Source data
• • • •
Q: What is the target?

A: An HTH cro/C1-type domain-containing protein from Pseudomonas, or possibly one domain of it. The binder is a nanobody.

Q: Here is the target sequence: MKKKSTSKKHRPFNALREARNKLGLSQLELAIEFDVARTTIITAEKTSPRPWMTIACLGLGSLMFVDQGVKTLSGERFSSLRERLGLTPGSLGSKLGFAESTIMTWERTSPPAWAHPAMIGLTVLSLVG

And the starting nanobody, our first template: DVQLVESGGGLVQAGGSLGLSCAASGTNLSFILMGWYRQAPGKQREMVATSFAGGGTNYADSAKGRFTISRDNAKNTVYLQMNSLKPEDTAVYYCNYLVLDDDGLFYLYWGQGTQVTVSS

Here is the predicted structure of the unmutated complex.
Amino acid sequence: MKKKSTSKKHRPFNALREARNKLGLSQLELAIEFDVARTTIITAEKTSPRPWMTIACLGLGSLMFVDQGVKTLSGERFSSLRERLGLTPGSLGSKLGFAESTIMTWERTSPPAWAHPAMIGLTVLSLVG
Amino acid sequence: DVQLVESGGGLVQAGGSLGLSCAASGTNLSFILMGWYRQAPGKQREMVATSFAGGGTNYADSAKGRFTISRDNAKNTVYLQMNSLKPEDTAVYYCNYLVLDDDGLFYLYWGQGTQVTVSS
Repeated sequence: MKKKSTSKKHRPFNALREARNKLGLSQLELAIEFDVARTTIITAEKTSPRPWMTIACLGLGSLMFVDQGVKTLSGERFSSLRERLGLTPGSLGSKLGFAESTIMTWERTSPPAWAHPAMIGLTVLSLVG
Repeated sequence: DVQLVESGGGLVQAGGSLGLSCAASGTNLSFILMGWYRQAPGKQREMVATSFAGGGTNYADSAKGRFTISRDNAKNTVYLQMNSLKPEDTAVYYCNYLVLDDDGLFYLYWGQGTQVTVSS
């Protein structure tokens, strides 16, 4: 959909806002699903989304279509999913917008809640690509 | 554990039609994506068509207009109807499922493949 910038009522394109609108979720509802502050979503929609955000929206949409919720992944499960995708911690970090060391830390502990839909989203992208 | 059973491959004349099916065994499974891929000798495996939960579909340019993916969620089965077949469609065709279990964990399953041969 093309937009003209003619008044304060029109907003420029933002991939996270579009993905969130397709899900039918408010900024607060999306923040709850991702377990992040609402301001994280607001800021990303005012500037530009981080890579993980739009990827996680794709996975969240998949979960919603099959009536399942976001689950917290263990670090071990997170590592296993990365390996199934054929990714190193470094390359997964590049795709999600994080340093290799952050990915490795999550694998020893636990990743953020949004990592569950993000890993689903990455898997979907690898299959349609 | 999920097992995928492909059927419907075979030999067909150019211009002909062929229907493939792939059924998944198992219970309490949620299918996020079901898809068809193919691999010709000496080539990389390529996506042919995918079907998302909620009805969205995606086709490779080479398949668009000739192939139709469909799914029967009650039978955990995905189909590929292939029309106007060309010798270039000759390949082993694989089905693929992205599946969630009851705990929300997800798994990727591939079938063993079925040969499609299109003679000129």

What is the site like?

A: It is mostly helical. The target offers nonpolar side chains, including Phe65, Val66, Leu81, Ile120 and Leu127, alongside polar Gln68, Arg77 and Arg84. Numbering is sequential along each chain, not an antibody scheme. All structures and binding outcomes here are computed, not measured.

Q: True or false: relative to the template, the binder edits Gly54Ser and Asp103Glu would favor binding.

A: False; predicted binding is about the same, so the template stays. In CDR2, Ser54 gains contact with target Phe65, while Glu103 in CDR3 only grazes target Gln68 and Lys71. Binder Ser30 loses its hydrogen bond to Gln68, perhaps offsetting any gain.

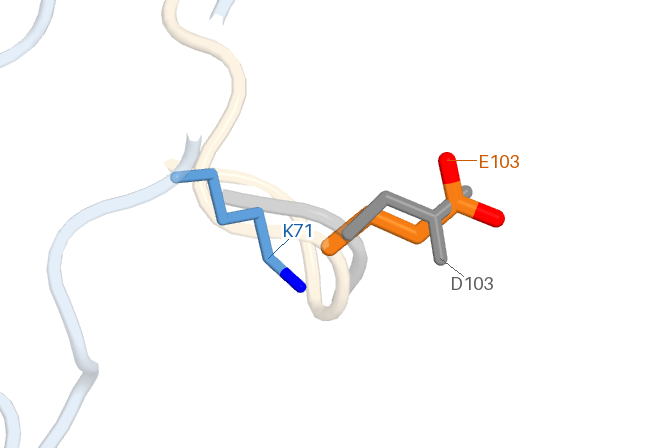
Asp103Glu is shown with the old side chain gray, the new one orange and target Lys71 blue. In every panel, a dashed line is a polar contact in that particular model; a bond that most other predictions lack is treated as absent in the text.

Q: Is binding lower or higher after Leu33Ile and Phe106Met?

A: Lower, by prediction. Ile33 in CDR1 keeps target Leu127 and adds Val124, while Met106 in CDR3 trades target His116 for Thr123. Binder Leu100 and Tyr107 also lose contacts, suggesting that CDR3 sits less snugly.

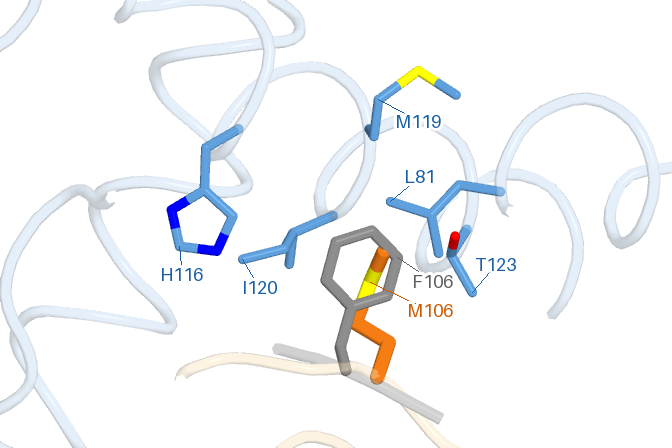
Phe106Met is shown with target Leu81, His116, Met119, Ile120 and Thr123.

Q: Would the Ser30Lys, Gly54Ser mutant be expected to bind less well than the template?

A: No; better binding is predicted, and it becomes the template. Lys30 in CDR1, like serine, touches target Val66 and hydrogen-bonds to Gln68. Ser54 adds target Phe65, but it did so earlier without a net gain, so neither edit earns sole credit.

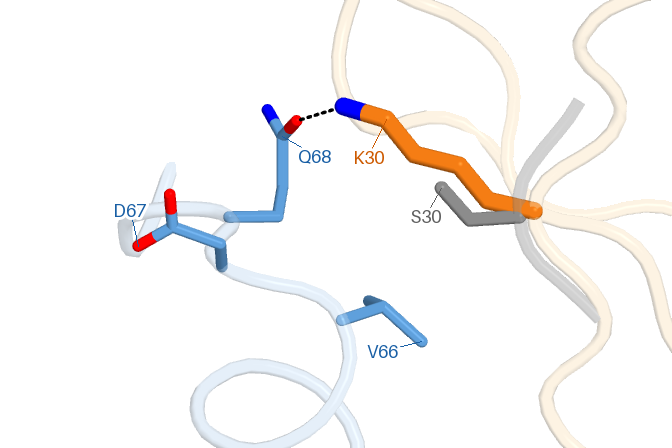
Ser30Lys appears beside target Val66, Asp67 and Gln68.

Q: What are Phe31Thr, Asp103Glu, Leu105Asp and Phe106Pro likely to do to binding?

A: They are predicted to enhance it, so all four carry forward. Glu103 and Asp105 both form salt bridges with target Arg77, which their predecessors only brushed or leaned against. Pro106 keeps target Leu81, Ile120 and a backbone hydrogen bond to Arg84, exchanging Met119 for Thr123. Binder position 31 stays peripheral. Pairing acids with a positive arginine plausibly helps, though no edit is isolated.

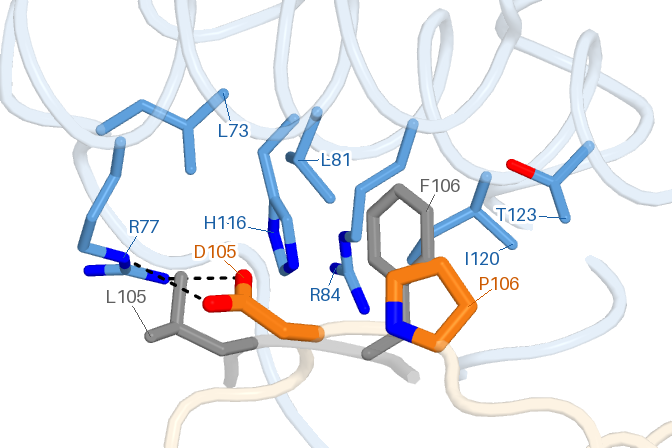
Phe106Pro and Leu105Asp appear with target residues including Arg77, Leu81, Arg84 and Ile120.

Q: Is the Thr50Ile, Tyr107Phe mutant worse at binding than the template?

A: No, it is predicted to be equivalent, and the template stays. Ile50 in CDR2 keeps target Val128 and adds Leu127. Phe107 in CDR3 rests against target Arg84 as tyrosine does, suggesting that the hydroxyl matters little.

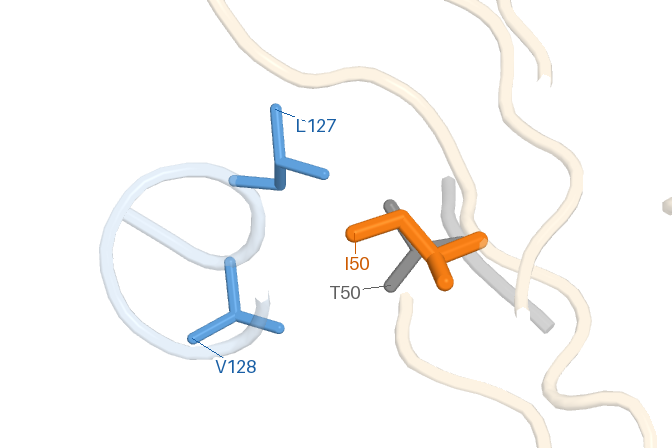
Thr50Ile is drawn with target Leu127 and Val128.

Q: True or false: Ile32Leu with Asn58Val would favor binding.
• • • •
→ **DESCRIPTION OF THE TASK**
Consider the entries above and return each line with the string "chain".

→ **RESPONSE TO THIS EXERCISE**
A: It is mostly helical. The target offers nonpolar side chains, including Phe65, Val66, Leu81, Ile120 and Leu127, alongside polar Gln68, Arg77 and Arg84. Numbering is sequential along each chain, not an antibody scheme. All structures and binding outcomes here are computed, not measured.
Asp103Glu is shown with the old side chain gray, the new one orange and target Lys71 blue. In every panel, a dashed line is a polar contact in that particular model; a bond that most other predictions lack is treated as absent in the text.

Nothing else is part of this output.